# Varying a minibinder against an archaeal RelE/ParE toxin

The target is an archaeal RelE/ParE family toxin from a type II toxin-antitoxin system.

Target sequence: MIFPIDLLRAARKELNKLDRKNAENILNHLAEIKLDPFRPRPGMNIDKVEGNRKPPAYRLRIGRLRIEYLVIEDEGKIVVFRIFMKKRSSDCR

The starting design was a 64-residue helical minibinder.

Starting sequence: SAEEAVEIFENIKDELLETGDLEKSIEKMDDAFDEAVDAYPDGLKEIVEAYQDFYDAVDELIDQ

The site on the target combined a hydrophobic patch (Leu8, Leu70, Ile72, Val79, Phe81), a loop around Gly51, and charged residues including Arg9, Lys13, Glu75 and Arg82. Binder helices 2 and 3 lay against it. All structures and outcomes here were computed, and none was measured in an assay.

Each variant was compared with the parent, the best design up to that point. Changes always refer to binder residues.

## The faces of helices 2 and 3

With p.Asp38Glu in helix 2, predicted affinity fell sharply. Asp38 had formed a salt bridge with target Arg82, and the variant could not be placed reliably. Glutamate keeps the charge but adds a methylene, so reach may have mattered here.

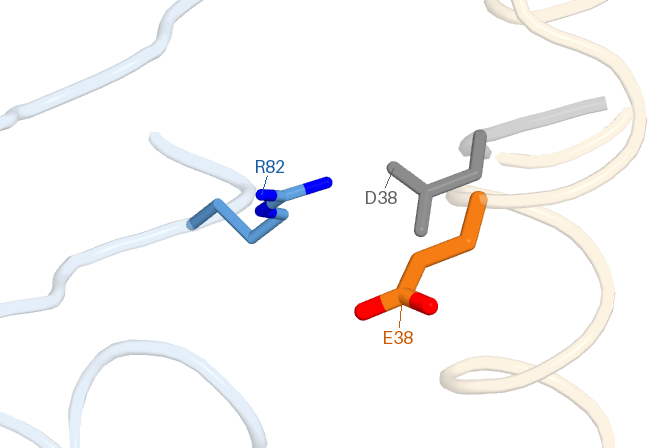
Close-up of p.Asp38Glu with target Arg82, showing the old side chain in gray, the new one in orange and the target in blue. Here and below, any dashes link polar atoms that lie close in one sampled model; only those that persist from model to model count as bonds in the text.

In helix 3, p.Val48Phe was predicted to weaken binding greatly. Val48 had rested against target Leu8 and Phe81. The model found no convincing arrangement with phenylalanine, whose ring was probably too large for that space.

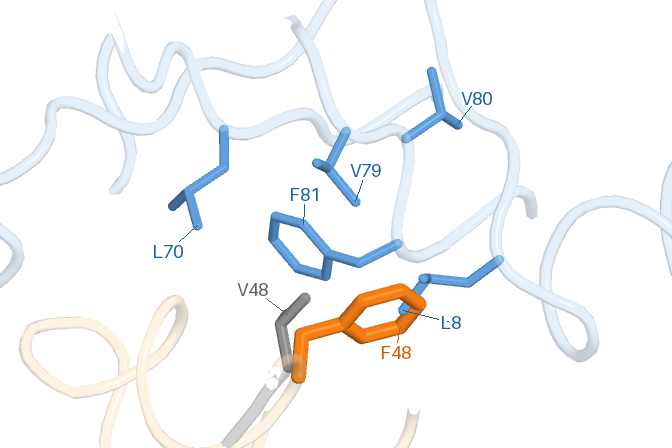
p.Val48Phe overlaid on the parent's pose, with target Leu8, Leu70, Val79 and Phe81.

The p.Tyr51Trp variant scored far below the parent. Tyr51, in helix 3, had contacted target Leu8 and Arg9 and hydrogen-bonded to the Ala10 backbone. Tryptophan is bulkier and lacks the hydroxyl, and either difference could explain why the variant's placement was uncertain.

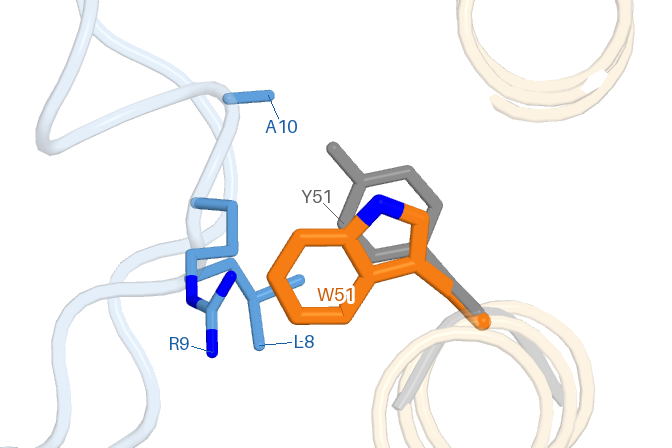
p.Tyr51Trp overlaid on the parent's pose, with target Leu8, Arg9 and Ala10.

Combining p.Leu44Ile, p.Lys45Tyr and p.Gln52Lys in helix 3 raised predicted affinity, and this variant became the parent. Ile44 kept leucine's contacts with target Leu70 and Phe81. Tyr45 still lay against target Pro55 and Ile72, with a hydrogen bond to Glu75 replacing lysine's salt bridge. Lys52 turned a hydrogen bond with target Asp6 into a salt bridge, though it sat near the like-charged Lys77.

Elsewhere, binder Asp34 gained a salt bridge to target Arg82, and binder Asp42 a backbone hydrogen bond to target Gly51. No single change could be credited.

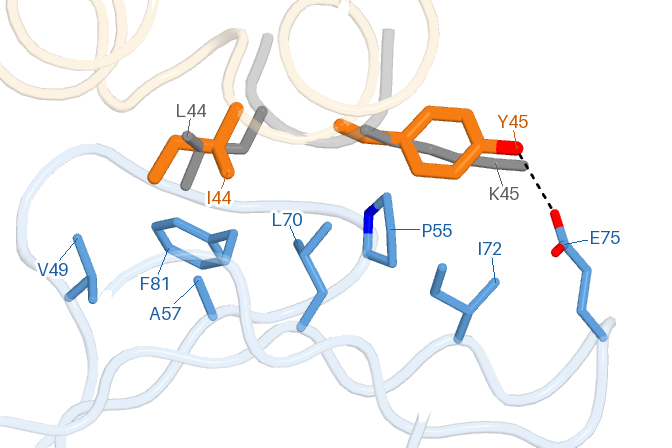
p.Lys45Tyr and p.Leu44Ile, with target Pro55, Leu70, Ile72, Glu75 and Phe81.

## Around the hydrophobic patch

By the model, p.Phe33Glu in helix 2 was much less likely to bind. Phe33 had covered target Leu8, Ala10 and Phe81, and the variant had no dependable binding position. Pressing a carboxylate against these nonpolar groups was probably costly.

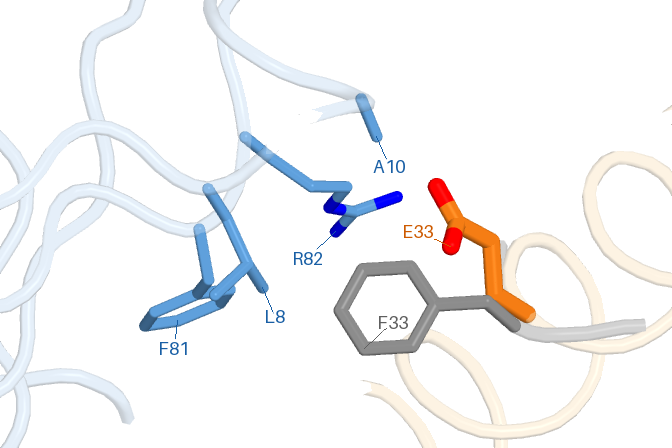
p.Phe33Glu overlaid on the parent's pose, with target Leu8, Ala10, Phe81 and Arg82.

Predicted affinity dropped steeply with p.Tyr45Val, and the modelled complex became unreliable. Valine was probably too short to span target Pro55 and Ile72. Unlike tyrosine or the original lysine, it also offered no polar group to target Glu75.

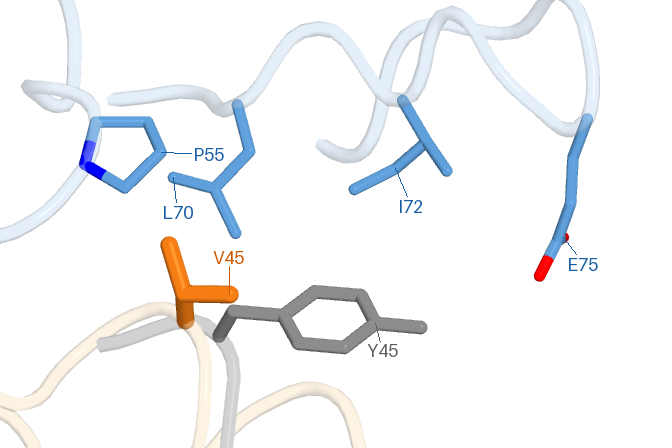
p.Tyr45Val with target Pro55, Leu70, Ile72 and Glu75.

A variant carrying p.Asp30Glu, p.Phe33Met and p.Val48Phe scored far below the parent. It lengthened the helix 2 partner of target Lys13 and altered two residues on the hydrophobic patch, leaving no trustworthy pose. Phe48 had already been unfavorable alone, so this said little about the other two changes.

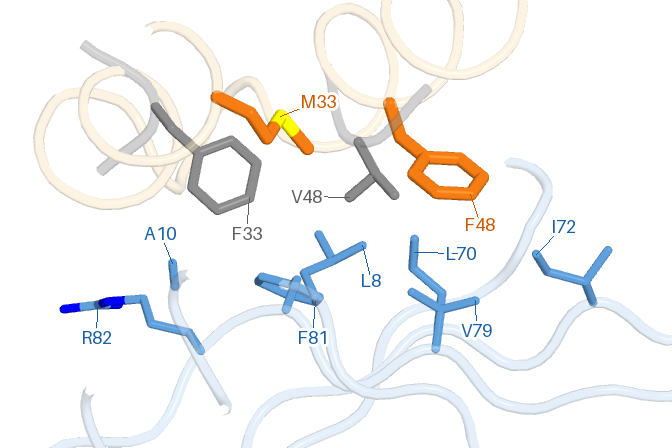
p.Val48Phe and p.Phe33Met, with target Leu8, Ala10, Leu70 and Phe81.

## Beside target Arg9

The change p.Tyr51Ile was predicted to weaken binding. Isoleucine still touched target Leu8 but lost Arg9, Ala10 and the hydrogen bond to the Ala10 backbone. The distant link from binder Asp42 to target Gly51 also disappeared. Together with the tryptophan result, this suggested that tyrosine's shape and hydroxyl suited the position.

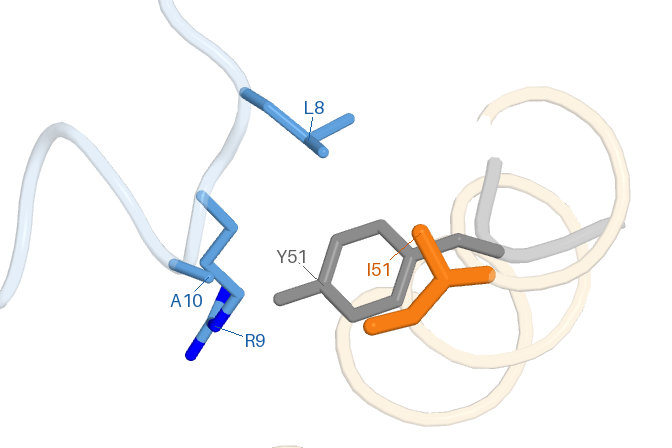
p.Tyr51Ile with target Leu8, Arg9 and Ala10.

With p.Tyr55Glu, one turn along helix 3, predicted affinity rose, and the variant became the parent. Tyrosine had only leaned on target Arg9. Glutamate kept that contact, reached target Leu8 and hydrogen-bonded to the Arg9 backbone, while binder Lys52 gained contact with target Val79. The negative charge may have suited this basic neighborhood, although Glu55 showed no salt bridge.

### [About this task]
What is needed is an exact copy of only the lines above from the one with "p.Phe33Glu overlaid on" to the one with "p.Tyr51Ile with target Leu8, Arg9 and Ala10.", both kept, with every picture left out.

### [Exercise output]
p.Phe33Glu overlaid on the parent's pose, with target Leu8, Ala10, Phe81 and Arg82.

Predicted affinity dropped steeply with p.Tyr45Val, and the modelled complex became unreliable. Valine was probably too short to span target Pro55 and Ile72. Unlike tyrosine or the original lysine, it also offered no polar group to target Glu75.

p.Tyr45Val with target Pro55, Leu70, Ile72 and Glu75.

A variant carrying p.Asp30Glu, p.Phe33Met and p.Val48Phe scored far below the parent. It lengthened the helix 2 partner of target Lys13 and altered two residues on the hydrophobic patch, leaving no trustworthy pose. Phe48 had already been unfavorable alone, so this said little about the other two changes.

p.Val48Phe and p.Phe33Met, with target Leu8, Ala10, Leu70 and Phe81.

## Beside target Arg9

The change p.Tyr51Ile was predicted to weaken binding. Isoleucine still touched target Leu8 but lost Arg9, Ala10 and the hydrogen bond to the Ala10 backbone. The distant link from binder Asp42 to target Gly51 also disappeared. Together with the tryptophan result, this suggested that tyrosine's shape and hydroxyl suited the position.

p.Tyr51Ile with target Leu8, Arg9 and Ala10.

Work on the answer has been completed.